- _Problem requirements_: Count the lines in the entries below that mention the string "sequence", then write that number by itself.
=== Section Start ===
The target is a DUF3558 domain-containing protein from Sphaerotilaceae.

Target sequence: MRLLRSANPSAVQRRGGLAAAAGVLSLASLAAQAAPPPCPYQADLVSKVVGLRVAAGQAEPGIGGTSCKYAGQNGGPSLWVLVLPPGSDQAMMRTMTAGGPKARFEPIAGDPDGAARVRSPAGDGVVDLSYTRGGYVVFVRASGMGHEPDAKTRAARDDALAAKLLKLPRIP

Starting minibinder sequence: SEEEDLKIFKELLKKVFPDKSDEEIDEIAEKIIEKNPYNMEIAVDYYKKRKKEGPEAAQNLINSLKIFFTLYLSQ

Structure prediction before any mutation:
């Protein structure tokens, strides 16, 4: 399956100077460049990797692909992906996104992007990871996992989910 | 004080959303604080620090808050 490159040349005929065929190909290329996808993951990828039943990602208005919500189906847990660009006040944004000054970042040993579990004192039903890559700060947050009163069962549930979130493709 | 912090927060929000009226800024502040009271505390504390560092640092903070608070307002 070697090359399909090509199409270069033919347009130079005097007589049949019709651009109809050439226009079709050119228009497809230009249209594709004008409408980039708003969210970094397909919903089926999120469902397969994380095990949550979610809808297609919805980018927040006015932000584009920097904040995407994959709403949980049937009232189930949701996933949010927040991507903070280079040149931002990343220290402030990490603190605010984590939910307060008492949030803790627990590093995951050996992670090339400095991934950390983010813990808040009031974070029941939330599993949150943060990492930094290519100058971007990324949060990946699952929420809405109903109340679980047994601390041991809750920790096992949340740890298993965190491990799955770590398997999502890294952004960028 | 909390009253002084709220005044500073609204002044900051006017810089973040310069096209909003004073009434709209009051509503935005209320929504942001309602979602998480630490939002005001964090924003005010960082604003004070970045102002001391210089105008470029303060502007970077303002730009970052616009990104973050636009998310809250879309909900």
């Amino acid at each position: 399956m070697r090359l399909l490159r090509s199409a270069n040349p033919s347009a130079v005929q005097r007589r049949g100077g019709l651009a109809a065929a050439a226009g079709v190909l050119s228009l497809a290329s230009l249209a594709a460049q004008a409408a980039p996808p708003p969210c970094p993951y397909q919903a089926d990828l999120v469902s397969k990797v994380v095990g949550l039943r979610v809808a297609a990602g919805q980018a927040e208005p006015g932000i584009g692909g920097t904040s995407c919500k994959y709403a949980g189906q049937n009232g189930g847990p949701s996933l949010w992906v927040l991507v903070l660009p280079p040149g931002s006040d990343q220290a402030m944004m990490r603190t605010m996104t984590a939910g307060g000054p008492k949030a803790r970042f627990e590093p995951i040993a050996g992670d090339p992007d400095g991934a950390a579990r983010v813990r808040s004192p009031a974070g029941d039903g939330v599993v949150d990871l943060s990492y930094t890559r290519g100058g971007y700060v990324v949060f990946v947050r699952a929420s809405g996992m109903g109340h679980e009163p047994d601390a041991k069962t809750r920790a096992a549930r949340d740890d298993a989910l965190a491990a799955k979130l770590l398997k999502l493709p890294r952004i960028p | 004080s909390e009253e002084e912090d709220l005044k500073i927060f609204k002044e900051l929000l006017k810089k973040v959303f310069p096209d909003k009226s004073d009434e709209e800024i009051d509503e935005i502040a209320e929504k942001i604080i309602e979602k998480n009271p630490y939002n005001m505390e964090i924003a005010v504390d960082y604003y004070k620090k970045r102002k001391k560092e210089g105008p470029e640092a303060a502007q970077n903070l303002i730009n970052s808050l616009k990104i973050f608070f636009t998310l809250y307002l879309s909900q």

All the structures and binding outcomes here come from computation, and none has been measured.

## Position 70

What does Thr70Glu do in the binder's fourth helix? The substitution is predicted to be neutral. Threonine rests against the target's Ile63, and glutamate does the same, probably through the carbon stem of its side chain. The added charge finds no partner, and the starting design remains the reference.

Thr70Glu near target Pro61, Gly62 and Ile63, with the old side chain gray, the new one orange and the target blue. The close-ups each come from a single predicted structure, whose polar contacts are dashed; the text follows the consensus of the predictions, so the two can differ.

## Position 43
=== Section End ===
- _Your solution_: 2